长夜
这段时间沈暄一直都扮作沈旭的侍从跟在沈旭身边,为了避免被楼缜认出来,几乎从不在他面前露面,加之几乎整个军营的人都在帮他遮掩,他很轻易就蒙混过关。
他跟着行军队伍一路往东,一边在暗中盯着楼缜的一举一动,一边搜集他私联朝臣的罪证。楼缜发出和接到的每封信都要先在沈暄手里过一遍,然後才会被送到楼缜那里。他给谁写过信,与谁来往更加频繁,信中是什麽内容,沈暄都了解得一清二楚,并整理成册。等到了荣京城,这些证据的数量和关键程度足以在审判时让楼缜一辈子呆在大理寺牢狱之内,永世不得翻身。
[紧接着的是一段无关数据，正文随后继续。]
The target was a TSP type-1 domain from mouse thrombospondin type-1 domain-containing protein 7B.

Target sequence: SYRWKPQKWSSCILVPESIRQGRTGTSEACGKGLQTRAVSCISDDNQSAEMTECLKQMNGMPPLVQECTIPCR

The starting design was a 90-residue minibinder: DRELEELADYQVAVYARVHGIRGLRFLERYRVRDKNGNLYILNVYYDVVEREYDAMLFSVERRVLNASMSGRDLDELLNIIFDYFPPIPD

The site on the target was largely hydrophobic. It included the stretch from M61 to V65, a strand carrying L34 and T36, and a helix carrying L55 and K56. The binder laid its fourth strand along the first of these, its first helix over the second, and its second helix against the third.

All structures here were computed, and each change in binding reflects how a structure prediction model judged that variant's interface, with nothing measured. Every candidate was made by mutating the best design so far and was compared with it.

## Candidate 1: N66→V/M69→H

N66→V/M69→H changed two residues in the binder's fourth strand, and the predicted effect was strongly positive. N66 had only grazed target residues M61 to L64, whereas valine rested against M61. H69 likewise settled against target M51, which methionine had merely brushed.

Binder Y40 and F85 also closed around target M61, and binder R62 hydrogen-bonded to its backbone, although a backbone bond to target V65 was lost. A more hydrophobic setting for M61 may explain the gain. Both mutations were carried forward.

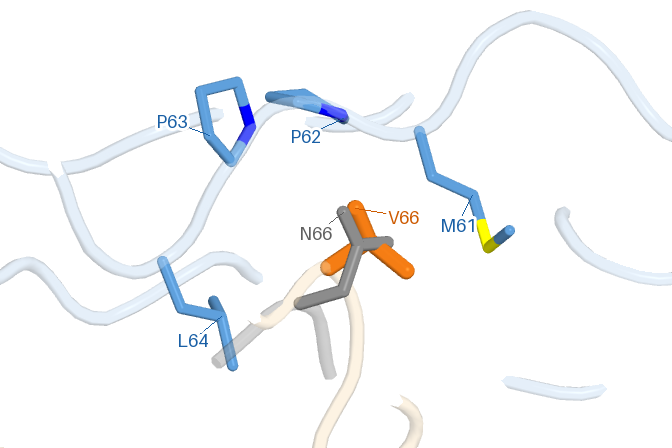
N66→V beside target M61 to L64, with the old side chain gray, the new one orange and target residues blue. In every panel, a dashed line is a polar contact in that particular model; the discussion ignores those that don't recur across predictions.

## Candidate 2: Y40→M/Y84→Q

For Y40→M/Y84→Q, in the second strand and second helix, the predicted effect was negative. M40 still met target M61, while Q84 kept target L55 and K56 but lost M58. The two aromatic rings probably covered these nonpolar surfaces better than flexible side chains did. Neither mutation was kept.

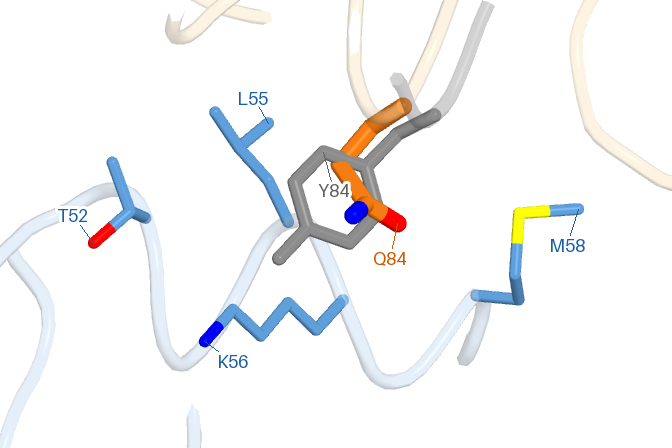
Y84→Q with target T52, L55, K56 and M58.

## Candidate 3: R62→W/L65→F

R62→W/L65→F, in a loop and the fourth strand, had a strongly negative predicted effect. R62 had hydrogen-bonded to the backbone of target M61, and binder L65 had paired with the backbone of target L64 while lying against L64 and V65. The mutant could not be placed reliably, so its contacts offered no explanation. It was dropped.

他拿着各种证据,趁楼缜带人与楼川对战,被楼川派来接引的沐剑带回了俨王府。
只消再等一日,等楼缜明日逼宫,一切便都算结束了。按照楼川之前跟他说过的打算,楼缜一进宫门,队伍里楼川的人顷刻就能将楼缜的几千亲卫控制,进而楼缜就会像是瓮中之鼈,饶是他有天大的本领,也休想再逃出去。明明一切都是按照计划在进行,但不知为何,沈暄今夜总是睡不安稳,总觉得会有什麽事情发生。
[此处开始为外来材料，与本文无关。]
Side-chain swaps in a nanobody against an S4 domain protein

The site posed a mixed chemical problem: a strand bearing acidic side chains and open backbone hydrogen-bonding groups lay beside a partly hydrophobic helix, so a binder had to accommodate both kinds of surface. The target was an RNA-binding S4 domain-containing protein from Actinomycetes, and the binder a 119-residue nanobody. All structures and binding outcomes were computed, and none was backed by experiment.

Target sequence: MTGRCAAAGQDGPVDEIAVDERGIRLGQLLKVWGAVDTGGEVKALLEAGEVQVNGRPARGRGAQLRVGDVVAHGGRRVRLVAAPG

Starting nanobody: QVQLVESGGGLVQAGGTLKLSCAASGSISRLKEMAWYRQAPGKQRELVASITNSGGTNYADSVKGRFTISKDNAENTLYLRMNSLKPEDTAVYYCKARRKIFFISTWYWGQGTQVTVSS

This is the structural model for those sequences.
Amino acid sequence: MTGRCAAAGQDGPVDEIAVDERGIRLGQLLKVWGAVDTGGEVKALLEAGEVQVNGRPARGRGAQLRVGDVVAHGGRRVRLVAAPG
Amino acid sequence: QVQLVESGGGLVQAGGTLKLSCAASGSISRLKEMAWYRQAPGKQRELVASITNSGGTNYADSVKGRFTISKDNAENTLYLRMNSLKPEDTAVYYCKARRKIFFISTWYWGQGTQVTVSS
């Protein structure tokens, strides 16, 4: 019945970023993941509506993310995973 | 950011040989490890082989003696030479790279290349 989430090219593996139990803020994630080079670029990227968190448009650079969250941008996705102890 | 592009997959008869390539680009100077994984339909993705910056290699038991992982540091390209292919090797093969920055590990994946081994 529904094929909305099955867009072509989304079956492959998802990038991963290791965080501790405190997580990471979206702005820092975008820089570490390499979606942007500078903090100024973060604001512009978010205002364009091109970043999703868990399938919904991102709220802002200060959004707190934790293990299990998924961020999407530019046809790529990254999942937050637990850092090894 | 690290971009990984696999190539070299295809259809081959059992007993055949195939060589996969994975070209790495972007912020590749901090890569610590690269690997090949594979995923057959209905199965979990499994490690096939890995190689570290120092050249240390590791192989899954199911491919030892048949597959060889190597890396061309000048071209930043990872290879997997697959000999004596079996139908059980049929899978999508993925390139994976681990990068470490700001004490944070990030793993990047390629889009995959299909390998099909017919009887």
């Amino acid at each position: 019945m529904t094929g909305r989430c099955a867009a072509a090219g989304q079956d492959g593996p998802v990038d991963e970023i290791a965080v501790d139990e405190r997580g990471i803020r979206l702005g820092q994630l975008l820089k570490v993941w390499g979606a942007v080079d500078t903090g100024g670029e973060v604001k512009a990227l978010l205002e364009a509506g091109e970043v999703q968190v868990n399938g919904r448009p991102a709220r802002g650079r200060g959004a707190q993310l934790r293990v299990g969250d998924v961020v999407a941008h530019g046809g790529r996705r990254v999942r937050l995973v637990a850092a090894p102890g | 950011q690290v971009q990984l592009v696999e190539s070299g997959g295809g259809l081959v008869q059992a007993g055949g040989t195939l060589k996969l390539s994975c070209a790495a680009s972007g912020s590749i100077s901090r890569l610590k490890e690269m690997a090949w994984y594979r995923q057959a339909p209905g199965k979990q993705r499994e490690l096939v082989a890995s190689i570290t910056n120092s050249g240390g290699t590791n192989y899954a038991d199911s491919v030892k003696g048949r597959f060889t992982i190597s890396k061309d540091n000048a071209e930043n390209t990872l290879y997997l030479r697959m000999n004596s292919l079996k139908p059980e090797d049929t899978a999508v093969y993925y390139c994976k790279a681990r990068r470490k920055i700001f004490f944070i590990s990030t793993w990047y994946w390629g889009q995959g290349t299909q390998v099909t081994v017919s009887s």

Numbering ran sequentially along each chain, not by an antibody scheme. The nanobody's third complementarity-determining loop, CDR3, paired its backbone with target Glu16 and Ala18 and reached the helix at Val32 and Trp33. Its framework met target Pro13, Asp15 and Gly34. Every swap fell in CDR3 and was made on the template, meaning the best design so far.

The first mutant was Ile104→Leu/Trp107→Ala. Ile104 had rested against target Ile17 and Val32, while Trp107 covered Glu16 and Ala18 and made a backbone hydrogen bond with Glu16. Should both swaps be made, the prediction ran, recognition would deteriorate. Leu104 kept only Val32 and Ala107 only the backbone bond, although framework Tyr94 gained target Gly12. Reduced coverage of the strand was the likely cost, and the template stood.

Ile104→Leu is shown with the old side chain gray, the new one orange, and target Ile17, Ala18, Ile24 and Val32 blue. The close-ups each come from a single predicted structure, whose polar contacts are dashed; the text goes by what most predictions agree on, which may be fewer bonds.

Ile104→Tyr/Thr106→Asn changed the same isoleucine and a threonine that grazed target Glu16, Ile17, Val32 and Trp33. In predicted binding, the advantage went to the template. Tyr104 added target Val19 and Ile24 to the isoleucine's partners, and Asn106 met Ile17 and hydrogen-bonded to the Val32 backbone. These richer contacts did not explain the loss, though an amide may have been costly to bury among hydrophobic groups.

夜色寂静,耳边只能听见低低的风声,和炭火燃烧时发出的细微声响。
沈暄翻来覆去实在是睡不着,准备起身再去把自己手头的文书理一理。
双足才刚碰到地上的鞋子,身体还没来得及从床帐中出来,忽然肩上传来一道大力,整个人又被推了回去。
沈暄险些惊呼出声,但很快鼻息间就闻到独属于楼川的,带着些许寒凉的冷铁气息。他又镇定下来。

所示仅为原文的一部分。